-- How to complete this task --
Down to the final line, reproduce the entries that follow exactly.

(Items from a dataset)

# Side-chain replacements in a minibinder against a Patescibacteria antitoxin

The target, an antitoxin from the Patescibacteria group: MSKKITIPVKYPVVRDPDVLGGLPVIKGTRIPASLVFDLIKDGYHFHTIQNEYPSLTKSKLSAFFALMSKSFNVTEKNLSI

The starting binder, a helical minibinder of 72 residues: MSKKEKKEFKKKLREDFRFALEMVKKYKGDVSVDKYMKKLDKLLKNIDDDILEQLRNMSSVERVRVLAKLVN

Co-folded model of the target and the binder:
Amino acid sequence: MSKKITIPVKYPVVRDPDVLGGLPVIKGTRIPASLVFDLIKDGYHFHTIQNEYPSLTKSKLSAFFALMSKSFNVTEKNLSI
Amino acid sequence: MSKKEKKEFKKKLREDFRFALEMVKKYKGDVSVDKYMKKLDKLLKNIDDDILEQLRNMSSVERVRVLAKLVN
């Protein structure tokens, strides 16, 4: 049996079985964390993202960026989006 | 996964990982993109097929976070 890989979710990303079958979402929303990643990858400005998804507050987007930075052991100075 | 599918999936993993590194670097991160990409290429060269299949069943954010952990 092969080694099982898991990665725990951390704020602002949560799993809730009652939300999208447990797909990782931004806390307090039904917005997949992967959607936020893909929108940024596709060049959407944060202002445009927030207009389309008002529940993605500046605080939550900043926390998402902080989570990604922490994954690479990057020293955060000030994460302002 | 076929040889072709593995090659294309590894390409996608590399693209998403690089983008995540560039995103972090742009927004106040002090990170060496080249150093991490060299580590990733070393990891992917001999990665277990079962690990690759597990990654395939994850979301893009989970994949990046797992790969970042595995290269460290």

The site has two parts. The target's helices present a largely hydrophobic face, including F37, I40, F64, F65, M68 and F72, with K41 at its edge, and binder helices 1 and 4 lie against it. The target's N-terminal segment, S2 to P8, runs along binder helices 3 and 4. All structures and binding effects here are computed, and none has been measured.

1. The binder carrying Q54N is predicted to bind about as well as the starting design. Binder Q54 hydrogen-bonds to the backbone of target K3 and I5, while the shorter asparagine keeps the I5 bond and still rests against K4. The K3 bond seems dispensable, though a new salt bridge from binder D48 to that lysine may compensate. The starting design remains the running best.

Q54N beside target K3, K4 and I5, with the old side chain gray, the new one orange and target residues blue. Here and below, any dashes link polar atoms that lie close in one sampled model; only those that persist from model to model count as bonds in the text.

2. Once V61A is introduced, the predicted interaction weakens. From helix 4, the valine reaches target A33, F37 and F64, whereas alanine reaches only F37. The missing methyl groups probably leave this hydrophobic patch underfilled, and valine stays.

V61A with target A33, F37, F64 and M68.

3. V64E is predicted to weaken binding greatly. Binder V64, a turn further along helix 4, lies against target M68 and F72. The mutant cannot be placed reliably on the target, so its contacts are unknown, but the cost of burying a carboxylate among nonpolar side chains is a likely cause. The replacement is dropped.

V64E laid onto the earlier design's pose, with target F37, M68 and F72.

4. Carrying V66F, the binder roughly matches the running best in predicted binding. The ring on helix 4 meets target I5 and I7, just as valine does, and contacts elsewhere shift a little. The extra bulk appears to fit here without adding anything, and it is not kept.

-- Solution below --
# Side-chain replacements in a minibinder against a Patescibacteria antitoxin

The target, an antitoxin from the Patescibacteria group: MSKKITIPVKYPVVRDPDVLGGLPVIKGTRIPASLVFDLIKDGYHFHTIQNEYPSLTKSKLSAFFALMSKSFNVTEKNLSI

The starting binder, a helical minibinder of 72 residues: MSKKEKKEFKKKLREDFRFALEMVKKYKGDVSVDKYMKKLDKLLKNIDDDILEQLRNMSSVERVRVLAKLVN

Co-folded model of the target and the binder:
Amino acid sequence: MSKKITIPVKYPVVRDPDVLGGLPVIKGTRIPASLVFDLIKDGYHFHTIQNEYPSLTKSKLSAFFALMSKSFNVTEKNLSI
Amino acid sequence: MSKKEKKEFKKKLREDFRFALEMVKKYKGDVSVDKYMKKLDKLLKNIDDDILEQLRNMSSVERVRVLAKLVN
């Protein structure tokens, strides 16, 4: 049996079985964390993202960026989006 | 996964990982993109097929976070 890989979710990303079958979402929303990643990858400005998804507050987007930075052991100075 | 599918999936993993590194670097991160990409290429060269299949069943954010952990 092969080694099982898991990665725990951390704020602002949560799993809730009652939300999208447990797909990782931004806390307090039904917005997949992967959607936020893909929108940024596709060049959407944060202002445009927030207009389309008002529940993605500046605080939550900043926390998402902080989570990604922490994954690479990057020293955060000030994460302002 | 076929040889072709593995090659294309590894390409996608590399693209998403690089983008995540560039995103972090742009927004106040002090990170060496080249150093991490060299580590990733070393990891992917001999990665277990079962690990690759597990990654395939994850979301893009989970994949990046797992790969970042595995290269460290």

The site has two parts. The target's helices present a largely hydrophobic face, including F37, I40, F64, F65, M68 and F72, with K41 at its edge, and binder helices 1 and 4 lie against it. The target's N-terminal segment, S2 to P8, runs along binder helices 3 and 4. All structures and binding effects here are computed, and none has been measured.

1. The binder carrying Q54N is predicted to bind about as well as the starting design. Binder Q54 hydrogen-bonds to the backbone of target K3 and I5, while the shorter asparagine keeps the I5 bond and still rests against K4. The K3 bond seems dispensable, though a new salt bridge from binder D48 to that lysine may compensate. The starting design remains the running best.

Q54N beside target K3, K4 and I5, with the old side chain gray, the new one orange and target residues blue. Here and below, any dashes link polar atoms that lie close in one sampled model; only those that persist from model to model count as bonds in the text.

2. Once V61A is introduced, the predicted interaction weakens. From helix 4, the valine reaches target A33, F37 and F64, whereas alanine reaches only F37. The missing methyl groups probably leave this hydrophobic patch underfilled, and valine stays.

V61A with target A33, F37, F64 and M68.

3. V64E is predicted to weaken binding greatly. Binder V64, a turn further along helix 4, lies against target M68 and F72. The mutant cannot be placed reliably on the target, so its contacts are unknown, but the cost of burying a carboxylate among nonpolar side chains is a likely cause. The replacement is dropped.

V64E laid onto the earlier design's pose, with target F37, M68 and F72.

4. Carrying V66F, the binder roughly matches the running best in predicted binding. The ring on helix 4 meets target I5 and I7, just as valine does, and contacts elsewhere shift a little. The extra bulk appears to fit here without adding anything, and it is not kept.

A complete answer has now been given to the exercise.